- Exercise instructions
Each line below is to be copied exactly; images do not go into the copy.

- Provided material
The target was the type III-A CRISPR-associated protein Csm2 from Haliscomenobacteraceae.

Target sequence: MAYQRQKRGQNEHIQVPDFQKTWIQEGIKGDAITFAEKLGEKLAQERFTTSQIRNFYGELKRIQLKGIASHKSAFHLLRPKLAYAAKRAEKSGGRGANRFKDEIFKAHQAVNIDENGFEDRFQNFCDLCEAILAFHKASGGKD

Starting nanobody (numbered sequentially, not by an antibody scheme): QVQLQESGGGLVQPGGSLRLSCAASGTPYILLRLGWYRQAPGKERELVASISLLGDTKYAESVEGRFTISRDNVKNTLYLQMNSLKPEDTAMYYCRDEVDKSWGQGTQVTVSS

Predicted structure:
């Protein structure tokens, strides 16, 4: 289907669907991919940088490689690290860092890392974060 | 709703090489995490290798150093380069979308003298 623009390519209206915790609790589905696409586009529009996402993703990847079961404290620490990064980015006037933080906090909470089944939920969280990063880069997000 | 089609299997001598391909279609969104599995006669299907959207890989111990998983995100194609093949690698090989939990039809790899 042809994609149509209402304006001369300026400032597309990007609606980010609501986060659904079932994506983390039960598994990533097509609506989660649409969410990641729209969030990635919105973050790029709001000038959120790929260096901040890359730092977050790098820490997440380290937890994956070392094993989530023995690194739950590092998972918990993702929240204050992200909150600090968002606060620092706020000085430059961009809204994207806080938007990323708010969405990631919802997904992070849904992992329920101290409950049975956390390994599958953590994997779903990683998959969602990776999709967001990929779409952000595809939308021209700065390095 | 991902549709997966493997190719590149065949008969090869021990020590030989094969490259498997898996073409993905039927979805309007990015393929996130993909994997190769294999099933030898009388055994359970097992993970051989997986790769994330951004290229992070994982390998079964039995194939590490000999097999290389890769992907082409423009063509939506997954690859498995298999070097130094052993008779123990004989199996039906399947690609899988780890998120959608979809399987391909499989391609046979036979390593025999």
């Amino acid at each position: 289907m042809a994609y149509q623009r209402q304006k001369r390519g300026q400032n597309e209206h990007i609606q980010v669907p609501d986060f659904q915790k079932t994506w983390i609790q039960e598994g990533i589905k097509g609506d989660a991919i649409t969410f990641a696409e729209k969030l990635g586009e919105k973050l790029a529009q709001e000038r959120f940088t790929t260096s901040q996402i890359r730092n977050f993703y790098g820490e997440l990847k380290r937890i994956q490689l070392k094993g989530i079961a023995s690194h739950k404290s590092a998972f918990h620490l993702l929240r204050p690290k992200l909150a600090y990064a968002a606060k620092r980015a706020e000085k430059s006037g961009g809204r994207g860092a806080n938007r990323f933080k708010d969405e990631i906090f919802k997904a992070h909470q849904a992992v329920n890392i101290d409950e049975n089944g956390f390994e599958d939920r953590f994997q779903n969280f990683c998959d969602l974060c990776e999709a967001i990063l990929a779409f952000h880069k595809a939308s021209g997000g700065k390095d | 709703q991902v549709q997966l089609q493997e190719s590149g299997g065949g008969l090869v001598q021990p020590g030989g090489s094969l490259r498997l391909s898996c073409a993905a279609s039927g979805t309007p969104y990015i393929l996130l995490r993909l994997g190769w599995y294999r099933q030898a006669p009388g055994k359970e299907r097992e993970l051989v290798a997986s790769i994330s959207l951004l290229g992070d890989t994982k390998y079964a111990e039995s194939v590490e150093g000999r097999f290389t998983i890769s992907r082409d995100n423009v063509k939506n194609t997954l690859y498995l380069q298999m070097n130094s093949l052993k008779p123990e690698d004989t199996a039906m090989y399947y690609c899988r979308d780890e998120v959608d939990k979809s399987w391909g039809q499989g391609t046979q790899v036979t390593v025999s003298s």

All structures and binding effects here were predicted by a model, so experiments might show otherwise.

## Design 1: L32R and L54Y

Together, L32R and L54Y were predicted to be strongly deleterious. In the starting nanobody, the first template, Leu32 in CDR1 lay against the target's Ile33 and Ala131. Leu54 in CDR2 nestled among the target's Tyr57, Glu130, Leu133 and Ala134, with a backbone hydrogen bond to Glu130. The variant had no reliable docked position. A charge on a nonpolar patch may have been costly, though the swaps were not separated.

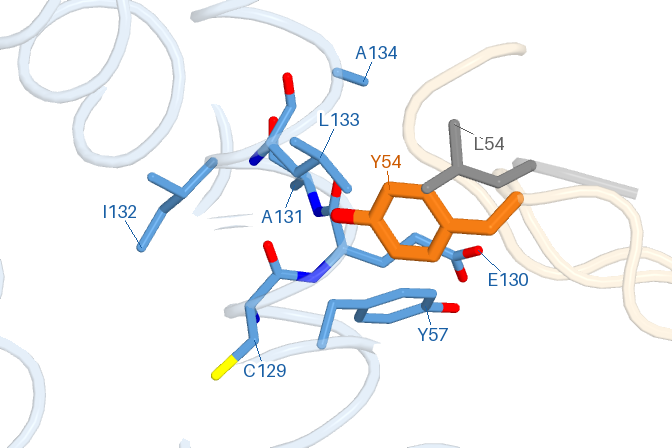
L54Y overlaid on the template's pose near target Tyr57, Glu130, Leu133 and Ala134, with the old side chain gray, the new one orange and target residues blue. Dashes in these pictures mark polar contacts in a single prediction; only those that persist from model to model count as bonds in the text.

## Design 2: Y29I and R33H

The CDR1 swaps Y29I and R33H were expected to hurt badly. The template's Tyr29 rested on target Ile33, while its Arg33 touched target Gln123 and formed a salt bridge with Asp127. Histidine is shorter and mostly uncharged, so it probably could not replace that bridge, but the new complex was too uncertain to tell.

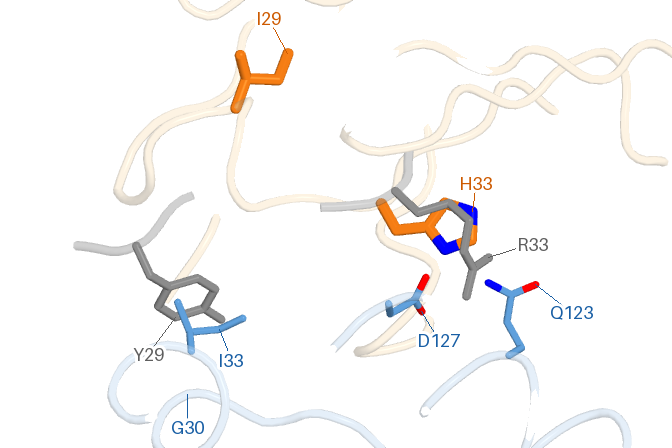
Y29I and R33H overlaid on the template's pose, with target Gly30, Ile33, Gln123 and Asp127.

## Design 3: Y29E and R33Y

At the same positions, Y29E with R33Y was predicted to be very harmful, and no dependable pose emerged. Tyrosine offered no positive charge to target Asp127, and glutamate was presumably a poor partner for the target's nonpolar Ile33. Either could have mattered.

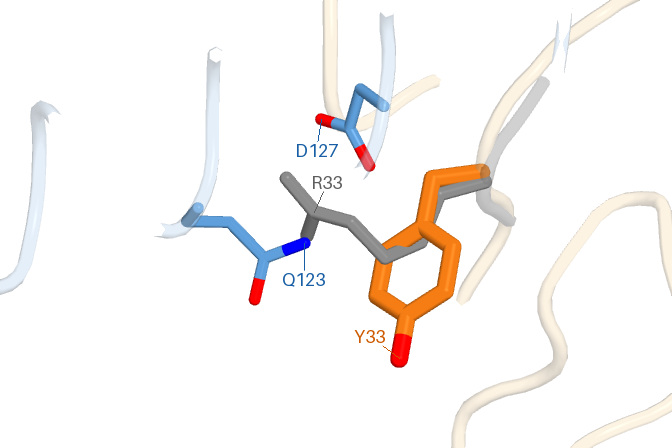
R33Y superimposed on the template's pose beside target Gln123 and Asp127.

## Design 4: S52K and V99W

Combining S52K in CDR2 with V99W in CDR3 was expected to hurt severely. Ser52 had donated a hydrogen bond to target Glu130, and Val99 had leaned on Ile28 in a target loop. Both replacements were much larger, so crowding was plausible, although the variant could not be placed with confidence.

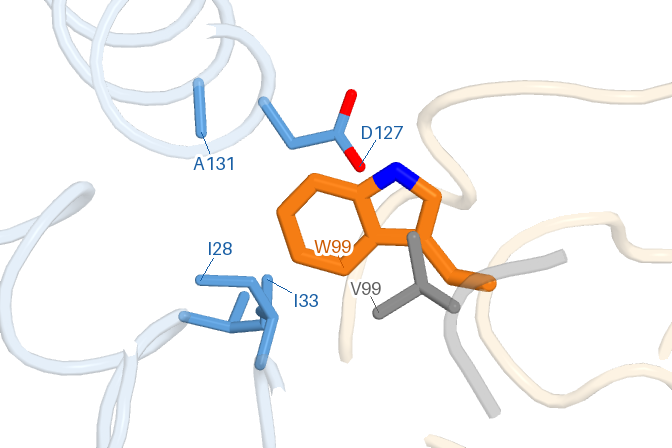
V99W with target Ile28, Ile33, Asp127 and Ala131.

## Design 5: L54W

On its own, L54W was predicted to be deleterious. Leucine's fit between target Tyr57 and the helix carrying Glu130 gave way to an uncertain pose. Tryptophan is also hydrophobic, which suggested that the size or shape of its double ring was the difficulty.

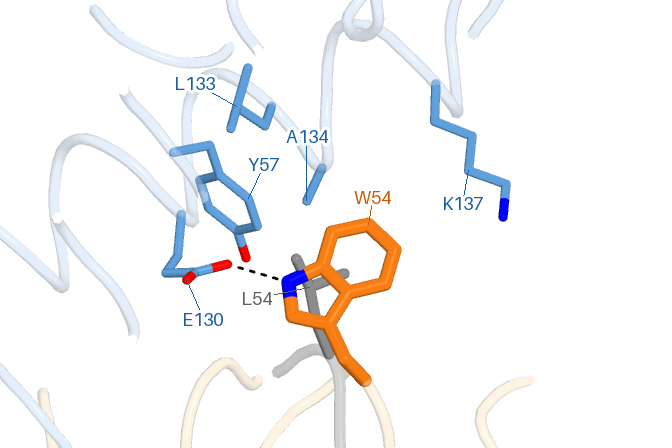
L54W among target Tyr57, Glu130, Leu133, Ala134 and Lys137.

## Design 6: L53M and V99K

- Final answer
The target was the type III-A CRISPR-associated protein Csm2 from Haliscomenobacteraceae.

Target sequence: MAYQRQKRGQNEHIQVPDFQKTWIQEGIKGDAITFAEKLGEKLAQERFTTSQIRNFYGELKRIQLKGIASHKSAFHLLRPKLAYAAKRAEKSGGRGANRFKDEIFKAHQAVNIDENGFEDRFQNFCDLCEAILAFHKASGGKD

Starting nanobody (numbered sequentially, not by an antibody scheme): QVQLQESGGGLVQPGGSLRLSCAASGTPYILLRLGWYRQAPGKERELVASISLLGDTKYAESVEGRFTISRDNVKNTLYLQMNSLKPEDTAMYYCRDEVDKSWGQGTQVTVSS

Predicted structure:
């Protein structure tokens, strides 16, 4: 289907669907991919940088490689690290860092890392974060 | 709703090489995490290798150093380069979308003298 623009390519209206915790609790589905696409586009529009996402993703990847079961404290620490990064980015006037933080906090909470089944939920969280990063880069997000 | 089609299997001598391909279609969104599995006669299907959207890989111990998983995100194609093949690698090989939990039809790899 042809994609149509209402304006001369300026400032597309990007609606980010609501986060659904079932994506983390039960598994990533097509609506989660649409969410990641729209969030990635919105973050790029709001000038959120790929260096901040890359730092977050790098820490997440380290937890994956070392094993989530023995690194739950590092998972918990993702929240204050992200909150600090968002606060620092706020000085430059961009809204994207806080938007990323708010969405990631919802997904992070849904992992329920101290409950049975956390390994599958953590994997779903990683998959969602990776999709967001990929779409952000595809939308021209700065390095 | 991902549709997966493997190719590149065949008969090869021990020590030989094969490259498997898996073409993905039927979805309007990015393929996130993909994997190769294999099933030898009388055994359970097992993970051989997986790769994330951004290229992070994982390998079964039995194939590490000999097999290389890769992907082409423009063509939506997954690859498995298999070097130094052993008779123990004989199996039906399947690609899988780890998120959608979809399987391909499989391609046979036979390593025999």
């Amino acid at each position: 289907m042809a994609y149509q623009r209402q304006k001369r390519g300026q400032n597309e209206h990007i609606q980010v669907p609501d986060f659904q915790k079932t994506w983390i609790q039960e598994g990533i589905k097509g609506d989660a991919i649409t969410f990641a696409e729209k969030l990635g586009e919105k973050l790029a529009q709001e000038r959120f940088t790929t260096s901040q996402i890359r730092n977050f993703y790098g820490e997440l990847k380290r937890i994956q490689l070392k094993g989530i079961a023995s690194h739950k404290s590092a998972f918990h620490l993702l929240r204050p690290k992200l909150a600090y990064a968002a606060k620092r980015a706020e000085k430059s006037g961009g809204r994207g860092a806080n938007r990323f933080k708010d969405e990631i906090f919802k997904a992070h909470q849904a992992v329920n890392i101290d409950e049975n089944g956390f390994e599958d939920r953590f994997q779903n969280f990683c998959d969602l974060c990776e999709a967001i990063l990929a779409f952000h880069k595809a939308s021209g997000g700065k390095d | 709703q991902v549709q997966l089609q493997e190719s590149g299997g065949g008969l090869v001598q021990p020590g030989g090489s094969l490259r498997l391909s898996c073409a993905a279609s039927g979805t309007p969104y990015i393929l996130l995490r993909l994997g190769w599995y294999r099933q030898a006669p009388g055994k359970e299907r097992e993970l051989v290798a997986s790769i994330s959207l951004l290229g992070d890989t994982k390998y079964a111990e039995s194939v590490e150093g000999r097999f290389t998983i890769s992907r082409d995100n423009v063509k939506n194609t997954l690859y498995l380069q298999m070097n130094s093949l052993k008779p123990e690698d004989t199996a039906m090989y399947y690609c899988r979308d780890e998120v959608d939990k979809s399987w391909g039809q499989g391609t046979q790899v036979t390593v025999s003298s």

All structures and binding effects here were predicted by a model, so experiments might show otherwise.

## Design 1: L32R and L54Y

Together, L32R and L54Y were predicted to be strongly deleterious. In the starting nanobody, the first template, Leu32 in CDR1 lay against the target's Ile33 and Ala131. Leu54 in CDR2 nestled among the target's Tyr57, Glu130, Leu133 and Ala134, with a backbone hydrogen bond to Glu130. The variant had no reliable docked position. A charge on a nonpolar patch may have been costly, though the swaps were not separated.

L54Y overlaid on the template's pose near target Tyr57, Glu130, Leu133 and Ala134, with the old side chain gray, the new one orange and target residues blue. Dashes in these pictures mark polar contacts in a single prediction; only those that persist from model to model count as bonds in the text.

## Design 2: Y29I and R33H

The CDR1 swaps Y29I and R33H were expected to hurt badly. The template's Tyr29 rested on target Ile33, while its Arg33 touched target Gln123 and formed a salt bridge with Asp127. Histidine is shorter and mostly uncharged, so it probably could not replace that bridge, but the new complex was too uncertain to tell.

Y29I and R33H overlaid on the template's pose, with target Gly30, Ile33, Gln123 and Asp127.

## Design 3: Y29E and R33Y

At the same positions, Y29E with R33Y was predicted to be very harmful, and no dependable pose emerged. Tyrosine offered no positive charge to target Asp127, and glutamate was presumably a poor partner for the target's nonpolar Ile33. Either could have mattered.

R33Y superimposed on the template's pose beside target Gln123 and Asp127.

## Design 4: S52K and V99W

Combining S52K in CDR2 with V99W in CDR3 was expected to hurt severely. Ser52 had donated a hydrogen bond to target Glu130, and Val99 had leaned on Ile28 in a target loop. Both replacements were much larger, so crowding was plausible, although the variant could not be placed with confidence.

V99W with target Ile28, Ile33, Asp127 and Ala131.

## Design 5: L54W

On its own, L54W was predicted to be deleterious. Leucine's fit between target Tyr57 and the helix carrying Glu130 gave way to an uncertain pose. Tryptophan is also hydrophobic, which suggested that the size or shape of its double ring was the difficulty.

L54W among target Tyr57, Glu130, Leu133, Ala134 and Lys137.

## Design 6: L53M and V99K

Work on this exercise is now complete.